The British horror comedy Shaun of the Dead bills itself as a romantic comedy with zombies.
It's an ideal description because the flick succeeds in being as much homage to British romantic comedies like Love Actually as it is to zombie classics like Night of the Living Dead.
Before the dead begin walking, Shaun plays out like an episode of the British TV series Couples or one of the bittersweet entanglements in Love Actually.
Shaun (Simon Pegg) is an electronics store clerk who is as bored with his social life as he is with his dead-end job.
His idea of a night out is downing pints of beer at the local pub with his girlfriend, Liz (Kate Ashfield), and her best friends, Diane (Lucy Davis) and David (Dylan Moran).
Shaun is so clueless he can't see that Diane has a crush on him and that David is madly in love with Liz.
Everyone except Shaun is fed up with the boorish antics of the group's fifth wheel, Shaun's obnoxious roommate Ed (Nick Frost).
In fact, when we follow Shaun through a day in his life, we see that he, his neighbours and co-workers function like zombies.
They shuffle aimlessly through life, so it's no wonder Shaun doesn't realize London has been stricken with a plague that really does turn people into walking corpses.
The genius of Shaun of the Dead is that it makes the transition from comedy to parody to gross-out horror so seamlessly.
The actual switch involves a couple who are necking outside Shaun's favourite pub when he enters, but devouring one another as he exits.
It's a moment that triggers a barrage of great laughs and some thrills before it dawns on Shaun and Ed that they've woken up in a nightmare inspired by George Romero's Dawn of the Dead.
At this point, the movie begins functioning like a serious zombie flick.
Shaun and Ed have to become heroes for the first time in their lives, rescuing Liz, David and Diane, as well as Shaun's mom and stepfather, who may or may not already be infected.
Like the legion of zombie hunters before them, Shaun and Ed discover they have to bash out the brains of their foes or sever the creatures' heads.

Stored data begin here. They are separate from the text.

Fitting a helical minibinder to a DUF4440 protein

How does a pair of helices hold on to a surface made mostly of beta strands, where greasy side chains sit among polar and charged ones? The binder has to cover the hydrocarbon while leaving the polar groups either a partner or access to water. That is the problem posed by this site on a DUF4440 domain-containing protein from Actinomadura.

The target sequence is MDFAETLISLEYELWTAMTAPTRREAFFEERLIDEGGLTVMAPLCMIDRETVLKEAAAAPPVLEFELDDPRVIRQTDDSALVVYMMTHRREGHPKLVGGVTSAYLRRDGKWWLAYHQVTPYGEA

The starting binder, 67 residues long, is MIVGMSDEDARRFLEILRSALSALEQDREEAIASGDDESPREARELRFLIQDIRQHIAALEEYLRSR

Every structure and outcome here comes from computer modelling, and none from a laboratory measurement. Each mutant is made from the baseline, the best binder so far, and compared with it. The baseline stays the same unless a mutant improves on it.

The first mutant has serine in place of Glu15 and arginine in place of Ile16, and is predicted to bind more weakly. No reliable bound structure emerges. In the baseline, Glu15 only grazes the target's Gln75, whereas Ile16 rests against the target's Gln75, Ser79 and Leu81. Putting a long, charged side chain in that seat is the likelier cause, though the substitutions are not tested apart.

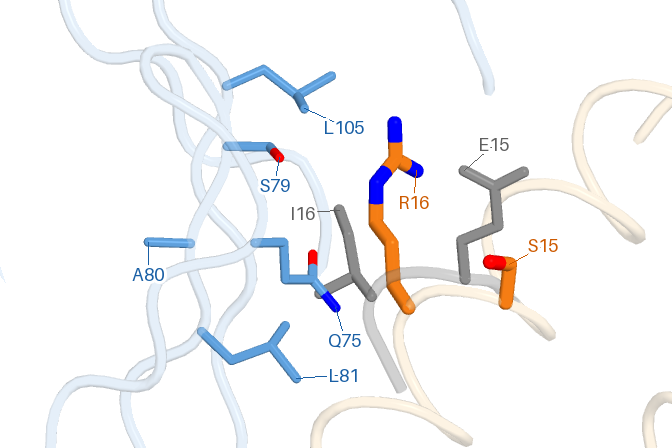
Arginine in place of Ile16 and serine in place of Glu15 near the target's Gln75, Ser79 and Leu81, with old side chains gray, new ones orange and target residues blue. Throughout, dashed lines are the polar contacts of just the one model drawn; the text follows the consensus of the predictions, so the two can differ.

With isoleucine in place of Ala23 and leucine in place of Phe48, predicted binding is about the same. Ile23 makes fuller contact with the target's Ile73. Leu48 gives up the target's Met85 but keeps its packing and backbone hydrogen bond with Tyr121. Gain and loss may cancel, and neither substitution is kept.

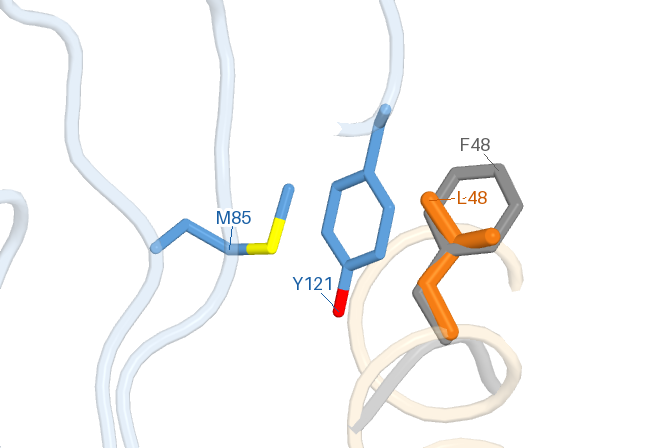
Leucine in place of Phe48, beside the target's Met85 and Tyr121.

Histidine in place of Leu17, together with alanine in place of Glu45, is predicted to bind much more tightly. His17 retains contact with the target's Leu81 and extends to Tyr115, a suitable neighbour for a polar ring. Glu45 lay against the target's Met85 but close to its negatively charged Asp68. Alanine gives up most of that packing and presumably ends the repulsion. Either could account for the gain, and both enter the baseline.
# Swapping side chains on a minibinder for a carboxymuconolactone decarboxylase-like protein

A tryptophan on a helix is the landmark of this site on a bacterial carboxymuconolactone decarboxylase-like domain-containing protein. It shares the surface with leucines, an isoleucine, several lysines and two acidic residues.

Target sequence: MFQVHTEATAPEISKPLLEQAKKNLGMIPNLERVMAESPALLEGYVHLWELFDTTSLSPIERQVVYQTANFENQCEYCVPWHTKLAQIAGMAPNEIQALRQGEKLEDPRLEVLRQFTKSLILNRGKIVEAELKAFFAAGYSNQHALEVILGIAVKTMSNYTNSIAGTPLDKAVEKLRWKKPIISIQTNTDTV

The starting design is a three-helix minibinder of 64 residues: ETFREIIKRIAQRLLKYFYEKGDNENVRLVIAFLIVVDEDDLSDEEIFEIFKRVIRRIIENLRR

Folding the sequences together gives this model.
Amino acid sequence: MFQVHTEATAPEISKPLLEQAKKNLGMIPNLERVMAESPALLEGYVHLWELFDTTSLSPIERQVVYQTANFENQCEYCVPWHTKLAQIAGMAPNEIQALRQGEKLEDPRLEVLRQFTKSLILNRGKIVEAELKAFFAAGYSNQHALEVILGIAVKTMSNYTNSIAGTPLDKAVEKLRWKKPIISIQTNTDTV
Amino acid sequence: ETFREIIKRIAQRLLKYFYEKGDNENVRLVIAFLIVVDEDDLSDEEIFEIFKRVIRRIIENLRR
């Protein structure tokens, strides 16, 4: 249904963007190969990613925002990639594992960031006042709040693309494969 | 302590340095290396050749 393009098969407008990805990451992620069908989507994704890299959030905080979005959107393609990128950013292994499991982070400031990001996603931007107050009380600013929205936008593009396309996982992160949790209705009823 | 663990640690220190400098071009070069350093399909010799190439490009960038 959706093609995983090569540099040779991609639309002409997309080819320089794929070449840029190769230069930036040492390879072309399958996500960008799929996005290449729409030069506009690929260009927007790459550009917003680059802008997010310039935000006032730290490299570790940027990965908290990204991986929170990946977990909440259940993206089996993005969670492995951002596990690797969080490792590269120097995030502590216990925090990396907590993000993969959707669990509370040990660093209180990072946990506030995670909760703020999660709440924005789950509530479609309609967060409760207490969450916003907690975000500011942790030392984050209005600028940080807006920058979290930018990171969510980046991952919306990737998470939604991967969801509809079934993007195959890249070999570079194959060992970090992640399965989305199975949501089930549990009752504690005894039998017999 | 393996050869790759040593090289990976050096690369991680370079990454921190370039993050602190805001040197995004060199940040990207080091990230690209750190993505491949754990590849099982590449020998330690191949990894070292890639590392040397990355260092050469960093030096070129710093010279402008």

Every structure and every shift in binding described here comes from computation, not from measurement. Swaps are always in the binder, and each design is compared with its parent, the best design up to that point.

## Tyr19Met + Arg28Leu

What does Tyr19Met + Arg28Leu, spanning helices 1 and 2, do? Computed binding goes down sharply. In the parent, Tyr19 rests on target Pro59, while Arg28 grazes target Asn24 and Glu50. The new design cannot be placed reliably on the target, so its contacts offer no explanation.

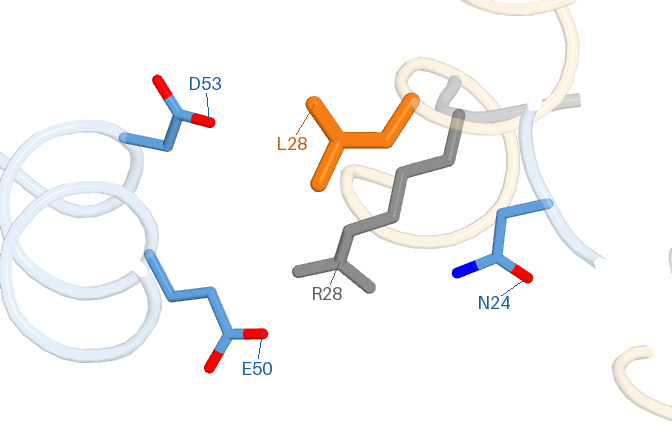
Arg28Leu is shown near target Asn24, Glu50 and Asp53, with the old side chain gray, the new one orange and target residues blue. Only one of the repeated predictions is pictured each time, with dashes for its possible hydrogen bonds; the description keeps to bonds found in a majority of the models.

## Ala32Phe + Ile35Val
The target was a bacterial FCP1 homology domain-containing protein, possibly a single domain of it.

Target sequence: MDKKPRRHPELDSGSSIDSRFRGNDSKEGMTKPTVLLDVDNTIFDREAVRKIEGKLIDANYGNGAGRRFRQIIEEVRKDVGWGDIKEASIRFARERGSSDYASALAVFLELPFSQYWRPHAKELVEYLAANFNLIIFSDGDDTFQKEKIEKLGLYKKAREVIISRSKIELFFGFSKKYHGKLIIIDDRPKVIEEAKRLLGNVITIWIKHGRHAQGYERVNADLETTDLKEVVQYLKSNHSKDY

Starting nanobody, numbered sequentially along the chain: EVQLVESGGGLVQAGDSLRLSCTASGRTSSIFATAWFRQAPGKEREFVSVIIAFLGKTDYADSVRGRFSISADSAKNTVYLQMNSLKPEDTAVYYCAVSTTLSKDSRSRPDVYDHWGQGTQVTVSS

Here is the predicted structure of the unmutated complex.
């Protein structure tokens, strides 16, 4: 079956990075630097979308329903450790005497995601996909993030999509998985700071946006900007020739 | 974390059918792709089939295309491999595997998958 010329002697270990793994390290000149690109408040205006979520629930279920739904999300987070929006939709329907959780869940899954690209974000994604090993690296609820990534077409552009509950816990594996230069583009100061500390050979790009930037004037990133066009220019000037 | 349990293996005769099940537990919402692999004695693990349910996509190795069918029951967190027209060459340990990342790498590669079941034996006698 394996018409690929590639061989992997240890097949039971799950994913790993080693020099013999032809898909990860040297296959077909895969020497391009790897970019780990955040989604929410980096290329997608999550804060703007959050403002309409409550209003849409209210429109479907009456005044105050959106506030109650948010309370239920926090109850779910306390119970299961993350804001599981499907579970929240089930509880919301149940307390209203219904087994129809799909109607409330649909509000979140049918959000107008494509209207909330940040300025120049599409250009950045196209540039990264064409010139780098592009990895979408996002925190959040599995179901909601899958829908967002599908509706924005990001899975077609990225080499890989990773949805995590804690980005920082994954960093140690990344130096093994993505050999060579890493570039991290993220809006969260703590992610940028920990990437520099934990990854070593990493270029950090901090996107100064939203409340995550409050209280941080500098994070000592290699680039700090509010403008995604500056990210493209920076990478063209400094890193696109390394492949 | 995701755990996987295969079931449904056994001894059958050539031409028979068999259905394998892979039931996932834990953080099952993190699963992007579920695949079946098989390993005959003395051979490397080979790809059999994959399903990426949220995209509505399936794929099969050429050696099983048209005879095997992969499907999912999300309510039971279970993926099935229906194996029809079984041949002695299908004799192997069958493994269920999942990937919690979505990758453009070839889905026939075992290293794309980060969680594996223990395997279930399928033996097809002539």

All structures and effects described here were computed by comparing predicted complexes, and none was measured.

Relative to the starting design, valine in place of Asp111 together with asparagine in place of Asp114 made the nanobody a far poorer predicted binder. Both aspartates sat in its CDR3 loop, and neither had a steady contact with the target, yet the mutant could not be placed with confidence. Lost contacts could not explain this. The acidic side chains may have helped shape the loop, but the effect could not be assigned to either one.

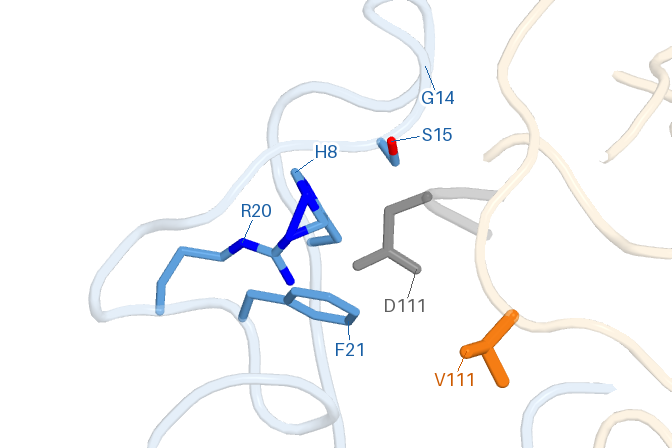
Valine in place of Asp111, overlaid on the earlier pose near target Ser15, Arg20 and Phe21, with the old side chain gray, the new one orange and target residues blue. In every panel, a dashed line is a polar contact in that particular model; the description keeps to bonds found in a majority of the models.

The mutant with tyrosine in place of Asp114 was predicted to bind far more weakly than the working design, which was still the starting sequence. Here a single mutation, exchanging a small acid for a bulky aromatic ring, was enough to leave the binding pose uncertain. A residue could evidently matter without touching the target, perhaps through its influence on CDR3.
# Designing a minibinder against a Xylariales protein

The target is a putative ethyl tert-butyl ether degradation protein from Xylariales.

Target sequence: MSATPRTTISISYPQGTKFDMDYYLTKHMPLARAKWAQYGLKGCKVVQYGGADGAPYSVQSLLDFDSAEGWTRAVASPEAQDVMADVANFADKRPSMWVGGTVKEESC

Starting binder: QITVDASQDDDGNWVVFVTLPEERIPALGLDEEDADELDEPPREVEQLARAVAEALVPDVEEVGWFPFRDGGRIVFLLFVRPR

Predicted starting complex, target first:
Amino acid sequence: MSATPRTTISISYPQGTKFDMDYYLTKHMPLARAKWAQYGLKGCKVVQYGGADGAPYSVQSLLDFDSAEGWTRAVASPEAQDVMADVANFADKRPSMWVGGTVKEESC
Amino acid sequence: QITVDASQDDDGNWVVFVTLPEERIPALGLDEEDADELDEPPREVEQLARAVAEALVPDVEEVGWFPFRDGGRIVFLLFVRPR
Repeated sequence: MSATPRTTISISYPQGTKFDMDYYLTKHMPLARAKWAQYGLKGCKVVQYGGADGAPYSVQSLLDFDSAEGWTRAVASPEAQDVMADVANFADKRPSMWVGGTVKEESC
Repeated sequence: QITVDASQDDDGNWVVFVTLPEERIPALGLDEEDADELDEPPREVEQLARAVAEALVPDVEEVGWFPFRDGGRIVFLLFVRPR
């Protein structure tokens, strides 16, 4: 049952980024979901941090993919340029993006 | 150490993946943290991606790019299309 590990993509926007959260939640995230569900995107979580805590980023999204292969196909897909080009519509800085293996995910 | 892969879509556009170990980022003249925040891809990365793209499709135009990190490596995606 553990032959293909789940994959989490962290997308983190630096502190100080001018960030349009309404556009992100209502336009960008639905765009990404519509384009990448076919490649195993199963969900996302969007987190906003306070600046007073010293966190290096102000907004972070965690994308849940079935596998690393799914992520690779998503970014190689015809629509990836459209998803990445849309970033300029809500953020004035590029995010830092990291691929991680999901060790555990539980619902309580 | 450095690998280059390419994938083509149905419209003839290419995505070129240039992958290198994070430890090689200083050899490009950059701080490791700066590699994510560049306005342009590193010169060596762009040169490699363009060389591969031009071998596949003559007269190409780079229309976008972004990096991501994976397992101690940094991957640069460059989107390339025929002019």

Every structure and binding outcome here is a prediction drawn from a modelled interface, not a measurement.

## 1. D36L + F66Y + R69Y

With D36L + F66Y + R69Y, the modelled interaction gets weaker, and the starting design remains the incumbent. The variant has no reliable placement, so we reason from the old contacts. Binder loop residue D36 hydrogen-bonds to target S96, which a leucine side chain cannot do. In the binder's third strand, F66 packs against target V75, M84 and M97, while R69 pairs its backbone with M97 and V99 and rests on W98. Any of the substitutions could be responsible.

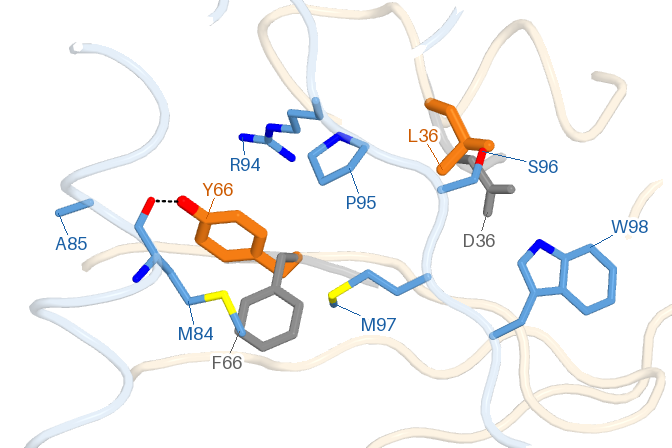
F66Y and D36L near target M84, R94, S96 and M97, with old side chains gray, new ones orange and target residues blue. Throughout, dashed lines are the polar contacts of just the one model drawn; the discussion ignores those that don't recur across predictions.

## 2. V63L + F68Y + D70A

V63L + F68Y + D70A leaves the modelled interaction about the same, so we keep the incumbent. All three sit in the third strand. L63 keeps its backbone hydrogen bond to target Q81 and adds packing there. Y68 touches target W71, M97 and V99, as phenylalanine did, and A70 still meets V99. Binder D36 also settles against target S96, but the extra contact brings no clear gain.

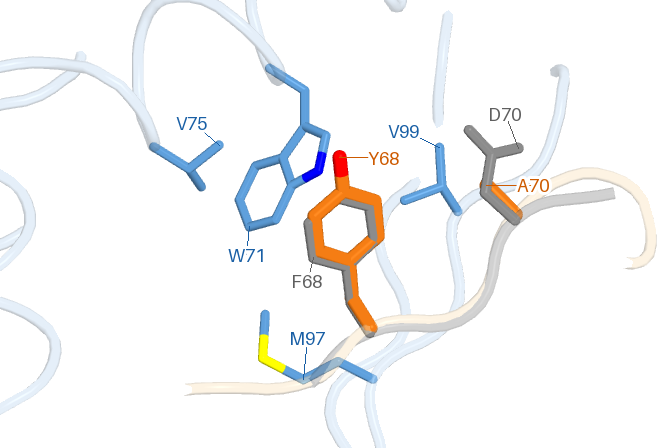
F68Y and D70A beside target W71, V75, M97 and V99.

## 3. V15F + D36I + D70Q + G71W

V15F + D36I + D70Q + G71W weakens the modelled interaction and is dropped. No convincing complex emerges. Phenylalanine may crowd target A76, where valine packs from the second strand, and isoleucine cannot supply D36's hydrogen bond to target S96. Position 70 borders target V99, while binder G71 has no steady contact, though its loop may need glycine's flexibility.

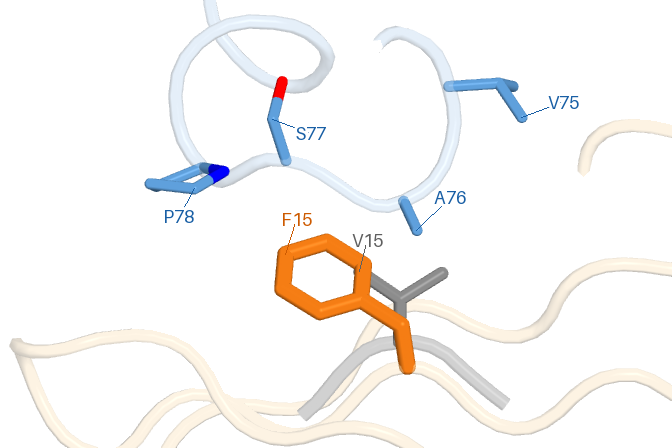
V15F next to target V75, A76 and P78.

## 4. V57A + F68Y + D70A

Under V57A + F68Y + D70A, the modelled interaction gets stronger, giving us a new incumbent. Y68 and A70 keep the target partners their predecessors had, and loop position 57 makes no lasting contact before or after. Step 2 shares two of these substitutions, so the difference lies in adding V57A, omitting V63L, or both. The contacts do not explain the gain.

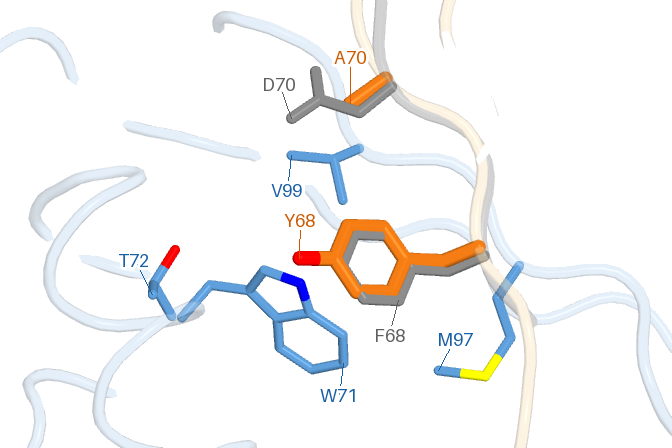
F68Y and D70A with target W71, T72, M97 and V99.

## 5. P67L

In true British spirit, Shaun uses a cricket bat.
In American zombie flicks, the heroes head for shopping malls or churches as a refuge.
Not these intrepid Brits.
They go to the pub like they always have, where they know there will be beer and snacks.
The final third of Shaun gets pretty gory, then attempts to redeem itself with an epilogue that returns it to the film's original spirit.
Shaun of the Dead has earned lavish praise from such people as Peter Jackson, Stephen King, Sam Raimi, Guillermo del Toro and even Romero himself.
It's not nearly as flawless, clever and scary as they'd have us believe, but it is most certainly a diverting little horror romp worth catching.
It definitely puts its creators, Pegg and Edgar Wright, on the radar as filmmakers to watch.